Menurutnya, pemindahan fasilitas tersebut membuat alur perjalanan jemaah menjadi lebih sederhana karena setelah pemeriksaan, jemaah dapat langsung menuju bus menuju bandara. Skema ini membuat proses di bandara menjadi lebih singkat sehingga jemaah tidak perlu melalui tahapan berulang.
Di sisi lain, pihak bandara menyiapkan ruang tunggu internasional sebagai area holding yang memadai untuk menampung jemaah sebelum boarding pesawat. Hal ini dilakukan untuk mengantisipasi kondisi apabila jemaah tiba lebih cepat sementara pesawat masih dalam tahap persiapan.
Nuril Huda mengatakan, “Akhirnya kemarin kita putuskan setelah sampai bandara, semua jamaah akan kita lokasikan ke ruang tunggu internasional yang selama ini memang dipakai untuk penerbangan internasional,” ucapnya. Ia menambahkan bahwa fasilitas di ruang tunggu tersebut setara dengan penumpang reguler.
Ia menjelaskan, “Jadi untuk fasilitas, insya Allah tidak ada perbedaan dengan penumpang reguler lainnya, jadi semuanya fasilitas kursi, AC, penerangan, dan lain-lainnya itu insya Allah tersedia di ruang tunggu, termasuk air minum ya,” katanya. Namun demikian, untuk konsumsi makanan tidak disediakan oleh pihak bandara karena telah diatur oleh Kementerian Haji dan Umrah.
Selain itu, kapasitas ruang tunggu juga dinilai cukup untuk menampung jemaah dalam satu waktu keberangkatan. Ia mengatakan, “Karena ada sekitar 600 sampai 800 seat ya, jadi kalau untuk dua penerbangan insya Allah masih bisa kita cover,” ujarnya.

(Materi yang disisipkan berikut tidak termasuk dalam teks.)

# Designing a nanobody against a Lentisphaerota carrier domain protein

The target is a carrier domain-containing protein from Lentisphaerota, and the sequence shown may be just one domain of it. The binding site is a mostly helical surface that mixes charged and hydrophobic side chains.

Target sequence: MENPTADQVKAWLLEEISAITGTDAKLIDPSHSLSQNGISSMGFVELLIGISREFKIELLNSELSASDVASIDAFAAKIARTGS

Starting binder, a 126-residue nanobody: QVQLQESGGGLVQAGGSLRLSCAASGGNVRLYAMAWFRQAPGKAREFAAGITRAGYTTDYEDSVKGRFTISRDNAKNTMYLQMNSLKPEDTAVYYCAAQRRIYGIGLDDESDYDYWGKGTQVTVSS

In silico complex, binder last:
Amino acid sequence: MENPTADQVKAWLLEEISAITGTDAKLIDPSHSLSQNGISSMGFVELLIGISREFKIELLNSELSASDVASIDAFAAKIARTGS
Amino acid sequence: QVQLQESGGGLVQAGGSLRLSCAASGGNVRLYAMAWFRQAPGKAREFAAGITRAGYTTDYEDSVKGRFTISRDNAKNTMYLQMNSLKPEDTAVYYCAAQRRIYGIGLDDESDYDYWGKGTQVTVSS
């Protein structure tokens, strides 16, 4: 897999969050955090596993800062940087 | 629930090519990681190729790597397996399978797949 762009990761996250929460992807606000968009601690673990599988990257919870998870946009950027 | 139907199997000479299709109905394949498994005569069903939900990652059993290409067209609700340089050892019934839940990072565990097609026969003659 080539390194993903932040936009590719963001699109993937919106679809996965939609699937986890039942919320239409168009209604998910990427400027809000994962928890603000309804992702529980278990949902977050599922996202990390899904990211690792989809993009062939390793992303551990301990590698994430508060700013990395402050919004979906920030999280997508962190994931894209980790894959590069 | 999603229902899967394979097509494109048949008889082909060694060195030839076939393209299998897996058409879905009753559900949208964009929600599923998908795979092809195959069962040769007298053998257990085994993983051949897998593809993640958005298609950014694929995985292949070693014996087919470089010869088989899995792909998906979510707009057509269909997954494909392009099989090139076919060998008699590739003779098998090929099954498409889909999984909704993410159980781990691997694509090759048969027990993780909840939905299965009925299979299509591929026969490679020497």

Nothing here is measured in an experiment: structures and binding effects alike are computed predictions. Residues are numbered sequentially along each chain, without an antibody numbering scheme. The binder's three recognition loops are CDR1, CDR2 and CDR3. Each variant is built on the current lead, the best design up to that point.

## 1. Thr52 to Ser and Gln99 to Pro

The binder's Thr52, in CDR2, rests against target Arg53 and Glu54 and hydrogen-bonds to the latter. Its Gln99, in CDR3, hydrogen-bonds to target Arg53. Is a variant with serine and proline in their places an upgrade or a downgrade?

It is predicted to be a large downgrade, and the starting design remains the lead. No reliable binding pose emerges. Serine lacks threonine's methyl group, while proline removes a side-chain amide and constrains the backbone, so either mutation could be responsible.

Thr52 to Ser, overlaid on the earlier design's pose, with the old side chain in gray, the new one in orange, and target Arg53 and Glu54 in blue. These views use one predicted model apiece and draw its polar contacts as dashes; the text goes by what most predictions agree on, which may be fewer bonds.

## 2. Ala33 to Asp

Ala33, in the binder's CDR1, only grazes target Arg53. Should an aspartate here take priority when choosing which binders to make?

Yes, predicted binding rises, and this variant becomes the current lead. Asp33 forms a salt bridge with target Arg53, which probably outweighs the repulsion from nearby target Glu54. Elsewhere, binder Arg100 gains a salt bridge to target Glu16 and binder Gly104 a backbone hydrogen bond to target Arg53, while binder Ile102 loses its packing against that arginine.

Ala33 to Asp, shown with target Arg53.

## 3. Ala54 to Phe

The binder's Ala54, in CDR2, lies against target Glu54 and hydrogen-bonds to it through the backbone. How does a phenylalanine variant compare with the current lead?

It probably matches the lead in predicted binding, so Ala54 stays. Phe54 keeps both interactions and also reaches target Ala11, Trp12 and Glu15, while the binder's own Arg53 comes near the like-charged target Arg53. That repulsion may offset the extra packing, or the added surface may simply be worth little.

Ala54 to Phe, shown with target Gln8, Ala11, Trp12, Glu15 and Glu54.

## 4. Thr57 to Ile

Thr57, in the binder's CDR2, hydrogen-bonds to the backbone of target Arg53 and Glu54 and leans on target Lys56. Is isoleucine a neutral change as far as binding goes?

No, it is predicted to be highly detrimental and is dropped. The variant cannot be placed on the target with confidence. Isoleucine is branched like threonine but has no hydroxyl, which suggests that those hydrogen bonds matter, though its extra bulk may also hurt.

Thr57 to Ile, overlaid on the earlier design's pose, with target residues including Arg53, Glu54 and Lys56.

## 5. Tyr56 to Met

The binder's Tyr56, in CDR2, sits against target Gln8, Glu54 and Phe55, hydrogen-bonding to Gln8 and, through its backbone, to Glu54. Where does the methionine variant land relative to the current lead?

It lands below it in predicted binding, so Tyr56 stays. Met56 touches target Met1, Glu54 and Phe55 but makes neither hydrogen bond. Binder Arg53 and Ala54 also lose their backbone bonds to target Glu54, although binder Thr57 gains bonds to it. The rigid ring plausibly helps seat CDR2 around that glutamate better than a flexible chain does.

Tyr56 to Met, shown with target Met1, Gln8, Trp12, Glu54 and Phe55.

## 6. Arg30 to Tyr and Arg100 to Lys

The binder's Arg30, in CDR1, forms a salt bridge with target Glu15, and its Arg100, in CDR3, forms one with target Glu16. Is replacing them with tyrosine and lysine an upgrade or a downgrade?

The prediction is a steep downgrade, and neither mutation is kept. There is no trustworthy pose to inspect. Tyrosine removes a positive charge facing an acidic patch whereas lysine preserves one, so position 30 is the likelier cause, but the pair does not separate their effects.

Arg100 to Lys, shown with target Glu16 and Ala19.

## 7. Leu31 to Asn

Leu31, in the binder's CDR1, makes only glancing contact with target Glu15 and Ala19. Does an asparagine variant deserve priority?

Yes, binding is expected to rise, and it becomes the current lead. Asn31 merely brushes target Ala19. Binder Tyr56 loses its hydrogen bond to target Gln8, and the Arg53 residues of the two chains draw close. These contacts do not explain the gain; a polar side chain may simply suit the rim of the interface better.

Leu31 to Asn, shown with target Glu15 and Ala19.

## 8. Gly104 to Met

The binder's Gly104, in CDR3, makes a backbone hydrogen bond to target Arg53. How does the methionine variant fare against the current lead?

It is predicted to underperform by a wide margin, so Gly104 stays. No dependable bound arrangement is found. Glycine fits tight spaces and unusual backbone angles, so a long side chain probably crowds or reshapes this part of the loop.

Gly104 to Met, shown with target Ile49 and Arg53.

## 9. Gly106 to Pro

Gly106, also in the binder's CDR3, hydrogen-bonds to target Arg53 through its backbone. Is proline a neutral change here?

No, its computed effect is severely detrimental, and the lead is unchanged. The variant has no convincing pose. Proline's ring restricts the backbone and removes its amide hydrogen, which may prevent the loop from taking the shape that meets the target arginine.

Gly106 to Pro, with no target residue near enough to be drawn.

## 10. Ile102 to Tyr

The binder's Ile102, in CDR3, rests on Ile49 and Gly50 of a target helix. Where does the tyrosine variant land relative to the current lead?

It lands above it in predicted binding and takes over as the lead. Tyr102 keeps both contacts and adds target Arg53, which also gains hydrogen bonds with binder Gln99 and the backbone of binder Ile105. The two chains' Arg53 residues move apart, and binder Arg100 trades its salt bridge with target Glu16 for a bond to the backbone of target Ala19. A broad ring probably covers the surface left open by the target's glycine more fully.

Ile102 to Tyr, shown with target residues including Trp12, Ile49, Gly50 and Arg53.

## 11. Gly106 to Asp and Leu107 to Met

Tak hanya itu, fasilitas tambahan berupa mobil lift atau truk lift juga disiapkan untuk membantu jemaah lanjut usia dan pengguna kursi roda agar dapat langsung naik ke pesawat tanpa harus berjalan jauh. Fasilitas ini menjadi bentuk perhatian khusus terhadap kondisi mayoritas jemaah haji yang membutuhkan kemudahan akses.
Dengan berbagai fasilitas tersebut, BIJB Kertajati berupaya menghadirkan pelayanan yang aman dan nyaman bagi seluruh jemaah haji. Pihak bandara juga memastikan seluruh sarana yang disediakan dapat digunakan secara optimal selama proses keberangkatan berlangsung.
Rekomendasi Berita
Memuat berita terbaru.....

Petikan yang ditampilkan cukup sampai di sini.